[Work task]: Report each line of the material below where the word "family" can be found.

[Given records]:
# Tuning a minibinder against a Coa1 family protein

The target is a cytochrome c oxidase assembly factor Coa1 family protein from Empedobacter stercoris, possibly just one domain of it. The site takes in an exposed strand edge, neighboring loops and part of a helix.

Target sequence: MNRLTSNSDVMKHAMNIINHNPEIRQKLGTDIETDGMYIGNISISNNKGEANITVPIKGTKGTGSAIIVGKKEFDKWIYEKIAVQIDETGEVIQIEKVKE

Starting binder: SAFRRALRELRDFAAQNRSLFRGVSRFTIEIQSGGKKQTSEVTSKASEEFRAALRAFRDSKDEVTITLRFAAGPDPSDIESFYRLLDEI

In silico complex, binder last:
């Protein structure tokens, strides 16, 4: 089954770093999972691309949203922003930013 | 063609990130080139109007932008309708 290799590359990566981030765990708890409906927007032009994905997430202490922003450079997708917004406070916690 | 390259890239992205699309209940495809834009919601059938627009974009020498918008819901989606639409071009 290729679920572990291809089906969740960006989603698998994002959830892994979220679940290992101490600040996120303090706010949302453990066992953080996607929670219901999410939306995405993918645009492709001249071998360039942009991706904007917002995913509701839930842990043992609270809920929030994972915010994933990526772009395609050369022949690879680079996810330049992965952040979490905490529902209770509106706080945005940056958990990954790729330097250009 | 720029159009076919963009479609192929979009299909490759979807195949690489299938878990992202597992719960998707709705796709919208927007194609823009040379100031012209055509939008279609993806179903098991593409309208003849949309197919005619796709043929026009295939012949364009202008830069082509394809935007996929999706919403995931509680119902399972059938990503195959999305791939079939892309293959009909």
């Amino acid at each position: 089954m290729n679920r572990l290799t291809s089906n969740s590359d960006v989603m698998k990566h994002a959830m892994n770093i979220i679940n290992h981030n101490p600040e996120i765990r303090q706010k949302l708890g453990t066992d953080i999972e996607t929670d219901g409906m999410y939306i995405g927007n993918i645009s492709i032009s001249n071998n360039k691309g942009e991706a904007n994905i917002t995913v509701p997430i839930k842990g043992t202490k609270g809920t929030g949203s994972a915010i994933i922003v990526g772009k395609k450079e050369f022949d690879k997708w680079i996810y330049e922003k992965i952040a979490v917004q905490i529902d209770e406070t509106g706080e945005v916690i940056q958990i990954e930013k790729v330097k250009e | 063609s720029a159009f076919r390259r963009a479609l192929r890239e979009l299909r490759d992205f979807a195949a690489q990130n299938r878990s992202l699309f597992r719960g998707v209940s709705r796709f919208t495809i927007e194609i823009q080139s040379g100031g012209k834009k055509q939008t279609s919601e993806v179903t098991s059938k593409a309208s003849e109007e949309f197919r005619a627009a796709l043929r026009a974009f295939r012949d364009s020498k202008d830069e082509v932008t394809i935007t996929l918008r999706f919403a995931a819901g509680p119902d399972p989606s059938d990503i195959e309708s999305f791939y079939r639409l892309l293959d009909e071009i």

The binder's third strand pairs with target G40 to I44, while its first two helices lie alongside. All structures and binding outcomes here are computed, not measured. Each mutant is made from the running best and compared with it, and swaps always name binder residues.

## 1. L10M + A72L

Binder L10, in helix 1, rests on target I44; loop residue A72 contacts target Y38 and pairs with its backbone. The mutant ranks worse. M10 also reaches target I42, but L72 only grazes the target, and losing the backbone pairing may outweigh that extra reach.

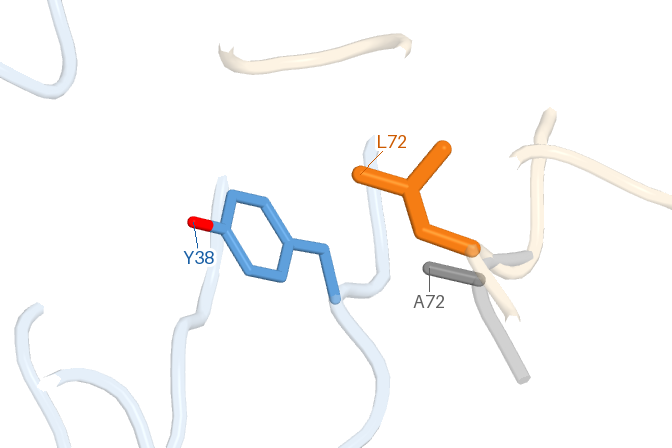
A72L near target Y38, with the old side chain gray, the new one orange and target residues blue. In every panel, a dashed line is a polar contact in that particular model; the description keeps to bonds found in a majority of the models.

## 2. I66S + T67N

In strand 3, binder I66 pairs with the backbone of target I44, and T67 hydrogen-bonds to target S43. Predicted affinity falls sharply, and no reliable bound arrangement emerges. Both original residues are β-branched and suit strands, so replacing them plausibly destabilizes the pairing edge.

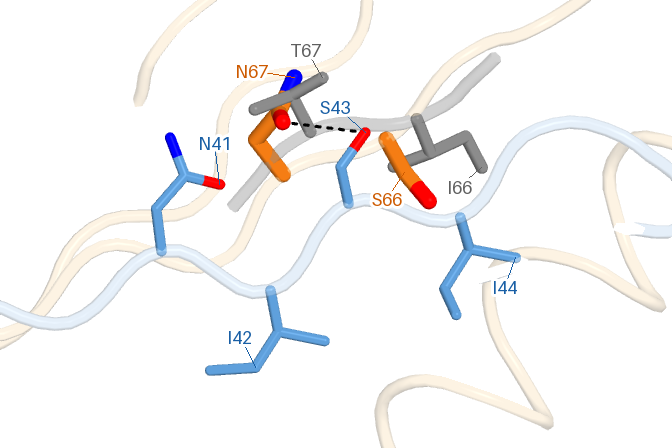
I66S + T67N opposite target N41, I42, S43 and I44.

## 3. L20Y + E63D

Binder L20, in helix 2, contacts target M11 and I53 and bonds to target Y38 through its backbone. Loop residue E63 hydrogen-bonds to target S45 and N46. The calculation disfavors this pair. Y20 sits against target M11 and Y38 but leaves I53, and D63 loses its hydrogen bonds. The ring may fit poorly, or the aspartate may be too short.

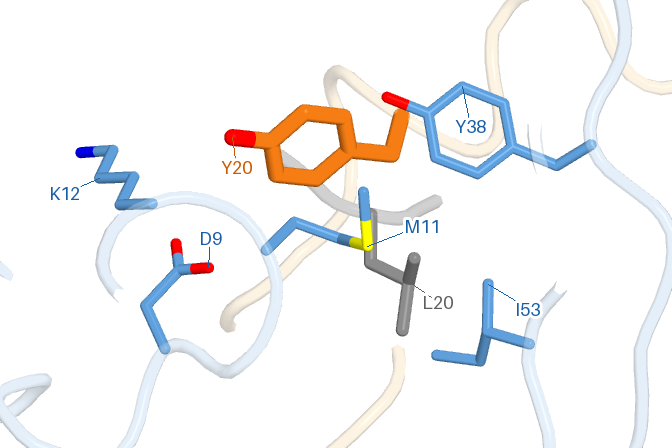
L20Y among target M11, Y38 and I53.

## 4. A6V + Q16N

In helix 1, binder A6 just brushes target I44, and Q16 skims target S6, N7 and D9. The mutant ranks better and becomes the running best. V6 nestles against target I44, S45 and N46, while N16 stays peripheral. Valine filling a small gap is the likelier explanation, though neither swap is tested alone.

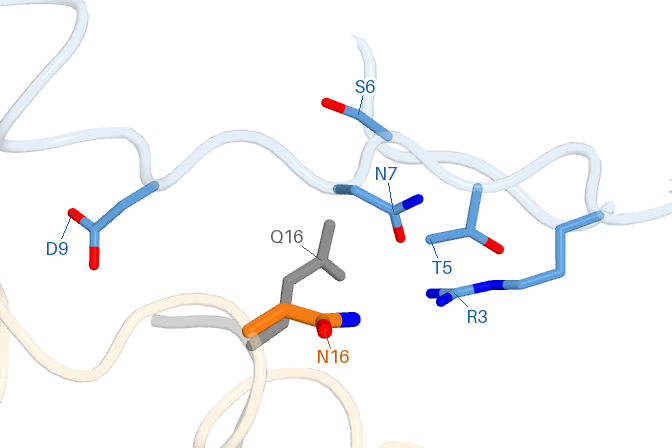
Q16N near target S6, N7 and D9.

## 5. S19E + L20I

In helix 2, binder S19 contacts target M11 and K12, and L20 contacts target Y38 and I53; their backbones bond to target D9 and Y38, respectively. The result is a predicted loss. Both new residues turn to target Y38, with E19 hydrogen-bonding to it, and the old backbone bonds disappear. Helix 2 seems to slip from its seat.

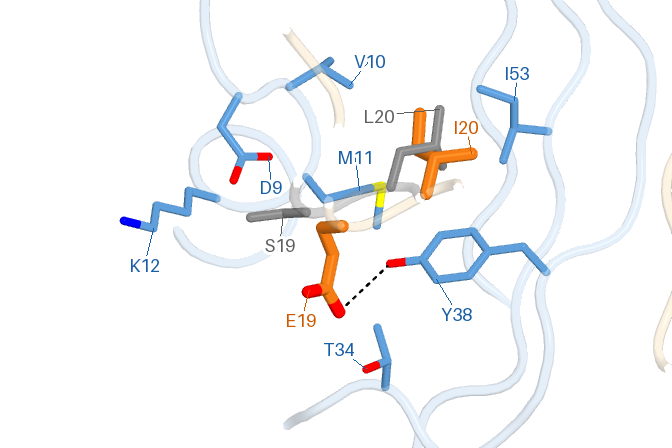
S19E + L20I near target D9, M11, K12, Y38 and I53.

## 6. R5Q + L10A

[Answer for the task]:
# Tuning a minibinder against a Coa1 family protein
The target is a cytochrome c oxidase assembly factor Coa1 family protein from Empedobacter stercoris, possibly just one domain of it. The site takes in an exposed strand edge, neighboring loops and part of a helix.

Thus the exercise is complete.